● **Instructions to follow**: Reproduce every line in the listing that contains the word "goes".
* * *
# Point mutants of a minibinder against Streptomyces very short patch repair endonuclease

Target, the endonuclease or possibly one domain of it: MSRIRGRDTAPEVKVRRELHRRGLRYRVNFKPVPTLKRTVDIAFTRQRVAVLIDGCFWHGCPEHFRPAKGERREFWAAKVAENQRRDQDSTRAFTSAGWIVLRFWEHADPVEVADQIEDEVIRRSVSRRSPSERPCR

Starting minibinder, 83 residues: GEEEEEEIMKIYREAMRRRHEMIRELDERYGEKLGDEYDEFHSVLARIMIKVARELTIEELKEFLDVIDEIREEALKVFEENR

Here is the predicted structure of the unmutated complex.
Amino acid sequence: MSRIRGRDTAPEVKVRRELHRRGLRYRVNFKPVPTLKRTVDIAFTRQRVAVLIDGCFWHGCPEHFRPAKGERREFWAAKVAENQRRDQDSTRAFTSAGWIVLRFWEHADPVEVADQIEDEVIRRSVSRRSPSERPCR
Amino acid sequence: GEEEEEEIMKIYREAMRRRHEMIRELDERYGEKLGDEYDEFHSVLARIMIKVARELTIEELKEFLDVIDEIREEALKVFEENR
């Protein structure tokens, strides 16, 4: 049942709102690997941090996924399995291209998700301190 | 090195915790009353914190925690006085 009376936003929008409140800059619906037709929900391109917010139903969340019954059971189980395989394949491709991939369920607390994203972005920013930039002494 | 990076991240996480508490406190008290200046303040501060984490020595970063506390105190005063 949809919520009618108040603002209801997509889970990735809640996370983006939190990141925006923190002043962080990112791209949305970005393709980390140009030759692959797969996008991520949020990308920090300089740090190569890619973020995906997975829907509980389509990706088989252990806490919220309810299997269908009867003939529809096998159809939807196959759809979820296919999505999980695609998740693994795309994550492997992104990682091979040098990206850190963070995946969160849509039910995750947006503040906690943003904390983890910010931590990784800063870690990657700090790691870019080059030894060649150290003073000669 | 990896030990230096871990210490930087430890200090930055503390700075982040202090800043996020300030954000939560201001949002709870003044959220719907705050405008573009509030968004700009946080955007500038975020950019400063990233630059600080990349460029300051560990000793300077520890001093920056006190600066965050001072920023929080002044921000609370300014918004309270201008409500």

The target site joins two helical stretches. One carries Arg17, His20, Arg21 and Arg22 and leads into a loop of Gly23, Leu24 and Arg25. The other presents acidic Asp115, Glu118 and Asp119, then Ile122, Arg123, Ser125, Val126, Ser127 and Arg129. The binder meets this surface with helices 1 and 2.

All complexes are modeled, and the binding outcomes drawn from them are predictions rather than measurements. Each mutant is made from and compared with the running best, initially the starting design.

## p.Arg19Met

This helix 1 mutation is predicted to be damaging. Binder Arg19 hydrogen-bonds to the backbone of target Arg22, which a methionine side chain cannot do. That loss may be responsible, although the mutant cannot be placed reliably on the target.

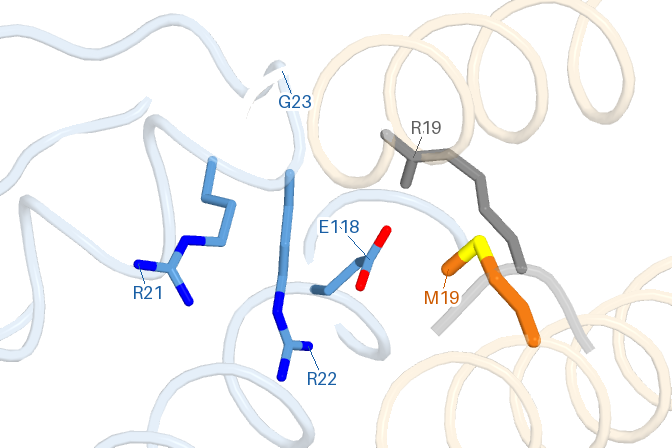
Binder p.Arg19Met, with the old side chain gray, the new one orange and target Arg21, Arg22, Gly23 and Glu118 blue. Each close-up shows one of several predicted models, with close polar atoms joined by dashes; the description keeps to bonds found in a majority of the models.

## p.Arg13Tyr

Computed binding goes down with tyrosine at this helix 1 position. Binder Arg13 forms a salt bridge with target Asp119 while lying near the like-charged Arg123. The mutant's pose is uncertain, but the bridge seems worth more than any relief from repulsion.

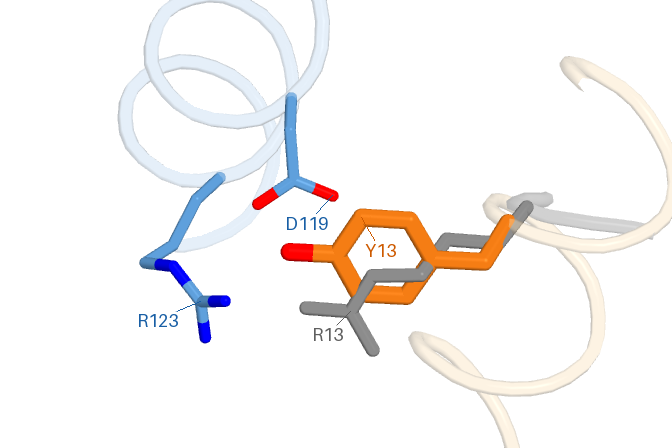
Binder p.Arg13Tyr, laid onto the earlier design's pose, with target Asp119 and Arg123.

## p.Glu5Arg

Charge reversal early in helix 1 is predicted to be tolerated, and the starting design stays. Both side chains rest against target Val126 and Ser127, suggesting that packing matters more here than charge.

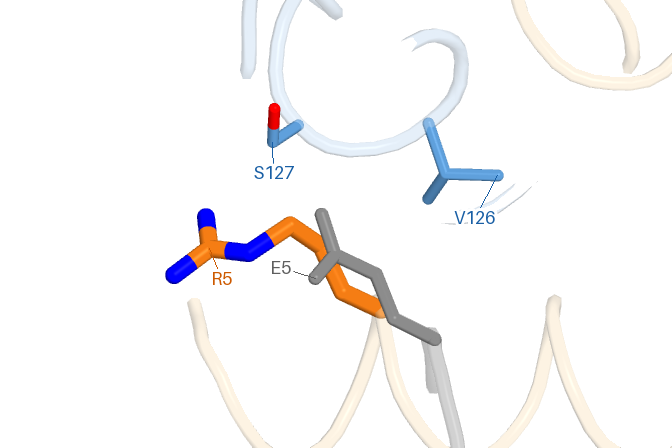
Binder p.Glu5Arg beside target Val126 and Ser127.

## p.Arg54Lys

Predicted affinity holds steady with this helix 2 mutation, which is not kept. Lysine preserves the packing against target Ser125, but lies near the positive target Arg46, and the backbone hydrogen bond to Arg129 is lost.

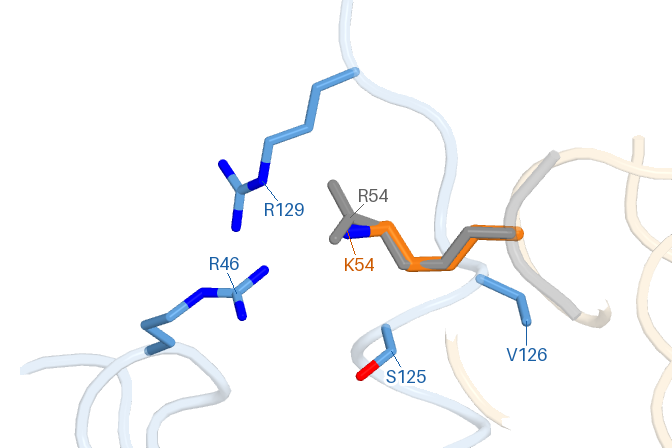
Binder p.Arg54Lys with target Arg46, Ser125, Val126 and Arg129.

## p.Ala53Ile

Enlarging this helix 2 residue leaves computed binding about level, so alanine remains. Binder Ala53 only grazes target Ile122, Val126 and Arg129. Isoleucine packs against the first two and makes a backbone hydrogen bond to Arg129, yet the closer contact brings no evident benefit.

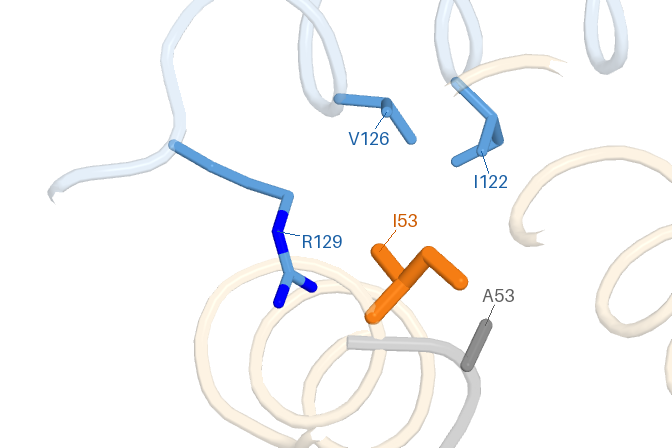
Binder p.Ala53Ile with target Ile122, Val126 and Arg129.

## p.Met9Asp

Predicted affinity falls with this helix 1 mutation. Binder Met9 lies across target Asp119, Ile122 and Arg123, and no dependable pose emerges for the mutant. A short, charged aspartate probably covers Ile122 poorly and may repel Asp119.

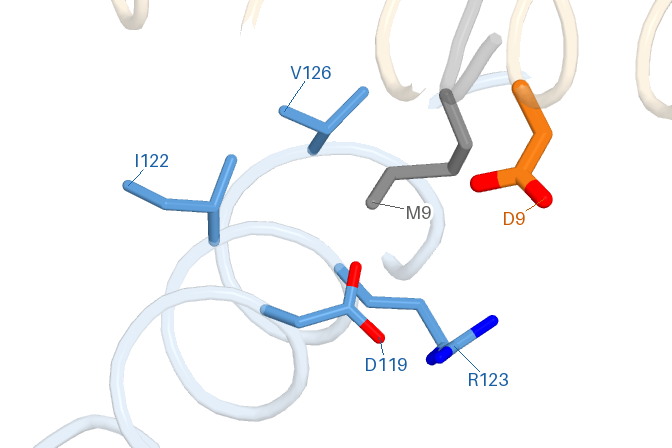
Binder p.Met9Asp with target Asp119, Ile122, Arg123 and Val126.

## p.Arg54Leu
* * *
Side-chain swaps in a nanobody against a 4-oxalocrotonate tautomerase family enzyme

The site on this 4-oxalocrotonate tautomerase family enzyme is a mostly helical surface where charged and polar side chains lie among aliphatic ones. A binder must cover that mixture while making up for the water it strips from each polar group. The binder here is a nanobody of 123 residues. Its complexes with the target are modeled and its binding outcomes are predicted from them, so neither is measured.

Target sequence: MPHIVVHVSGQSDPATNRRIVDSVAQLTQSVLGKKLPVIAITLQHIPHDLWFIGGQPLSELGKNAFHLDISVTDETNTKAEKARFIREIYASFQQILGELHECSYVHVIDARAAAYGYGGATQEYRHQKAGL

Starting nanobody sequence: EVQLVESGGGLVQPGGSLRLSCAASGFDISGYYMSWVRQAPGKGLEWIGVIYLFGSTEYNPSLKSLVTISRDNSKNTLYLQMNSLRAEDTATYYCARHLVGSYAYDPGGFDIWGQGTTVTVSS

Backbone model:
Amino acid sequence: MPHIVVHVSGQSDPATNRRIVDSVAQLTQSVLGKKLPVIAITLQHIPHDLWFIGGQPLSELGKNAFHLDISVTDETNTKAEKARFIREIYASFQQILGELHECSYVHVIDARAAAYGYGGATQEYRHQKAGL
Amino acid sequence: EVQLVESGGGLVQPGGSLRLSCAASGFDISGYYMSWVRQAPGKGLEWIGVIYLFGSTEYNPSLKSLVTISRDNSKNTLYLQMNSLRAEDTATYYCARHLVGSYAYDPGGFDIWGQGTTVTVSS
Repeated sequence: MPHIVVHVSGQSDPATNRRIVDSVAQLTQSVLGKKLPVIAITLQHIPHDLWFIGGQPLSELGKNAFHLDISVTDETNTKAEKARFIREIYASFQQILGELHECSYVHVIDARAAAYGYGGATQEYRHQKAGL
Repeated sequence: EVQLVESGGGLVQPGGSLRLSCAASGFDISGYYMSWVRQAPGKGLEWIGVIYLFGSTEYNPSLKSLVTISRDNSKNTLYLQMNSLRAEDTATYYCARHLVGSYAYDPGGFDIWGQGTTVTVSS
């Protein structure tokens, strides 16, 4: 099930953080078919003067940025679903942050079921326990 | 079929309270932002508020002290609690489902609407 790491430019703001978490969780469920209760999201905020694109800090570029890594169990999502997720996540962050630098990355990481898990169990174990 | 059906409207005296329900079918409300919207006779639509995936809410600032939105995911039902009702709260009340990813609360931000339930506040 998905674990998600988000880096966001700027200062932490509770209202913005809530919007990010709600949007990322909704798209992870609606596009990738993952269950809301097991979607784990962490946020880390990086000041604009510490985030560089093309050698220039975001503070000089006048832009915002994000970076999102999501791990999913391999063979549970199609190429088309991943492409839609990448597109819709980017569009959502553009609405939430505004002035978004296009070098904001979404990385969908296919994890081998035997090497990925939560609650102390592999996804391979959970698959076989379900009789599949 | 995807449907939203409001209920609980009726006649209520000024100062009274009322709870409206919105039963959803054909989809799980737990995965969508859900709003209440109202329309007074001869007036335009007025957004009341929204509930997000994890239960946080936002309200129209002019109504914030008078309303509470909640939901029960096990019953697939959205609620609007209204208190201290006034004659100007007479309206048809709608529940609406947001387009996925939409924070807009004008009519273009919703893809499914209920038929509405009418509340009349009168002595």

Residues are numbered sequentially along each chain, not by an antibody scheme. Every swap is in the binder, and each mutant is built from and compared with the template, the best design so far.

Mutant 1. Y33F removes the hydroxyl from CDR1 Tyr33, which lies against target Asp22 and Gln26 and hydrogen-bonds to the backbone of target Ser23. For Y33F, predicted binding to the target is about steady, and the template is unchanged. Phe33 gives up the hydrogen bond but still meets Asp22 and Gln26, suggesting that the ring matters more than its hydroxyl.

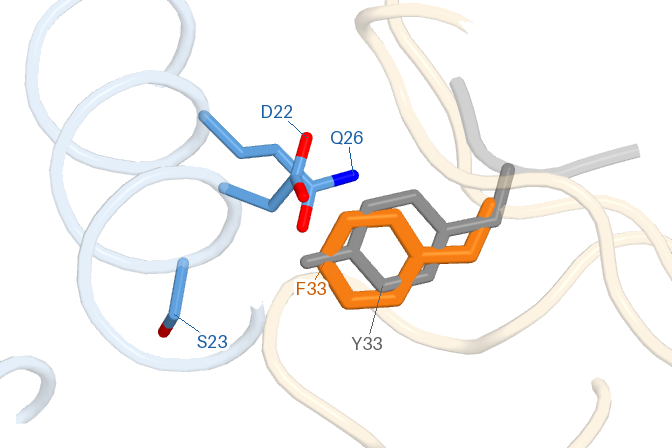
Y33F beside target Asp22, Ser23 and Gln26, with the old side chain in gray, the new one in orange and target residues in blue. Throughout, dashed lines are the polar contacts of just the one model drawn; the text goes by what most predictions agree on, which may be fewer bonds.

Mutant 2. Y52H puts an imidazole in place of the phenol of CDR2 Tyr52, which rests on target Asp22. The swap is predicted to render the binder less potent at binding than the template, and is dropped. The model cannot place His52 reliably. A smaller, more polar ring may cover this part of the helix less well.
* * *
● **Written answer**:
Computed binding goes down with tyrosine at this helix 1 position. Binder Arg13 forms a salt bridge with target Asp119 while lying near the like-charged Arg123. The mutant's pose is uncertain, but the bridge seems worth more than any relief from repulsion.
Y33F beside target Asp22, Ser23 and Gln26, with the old side chain in gray, the new one in orange and target residues in blue. Throughout, dashed lines are the polar contacts of just the one model drawn; the text goes by what most predictions agree on, which may be fewer bonds.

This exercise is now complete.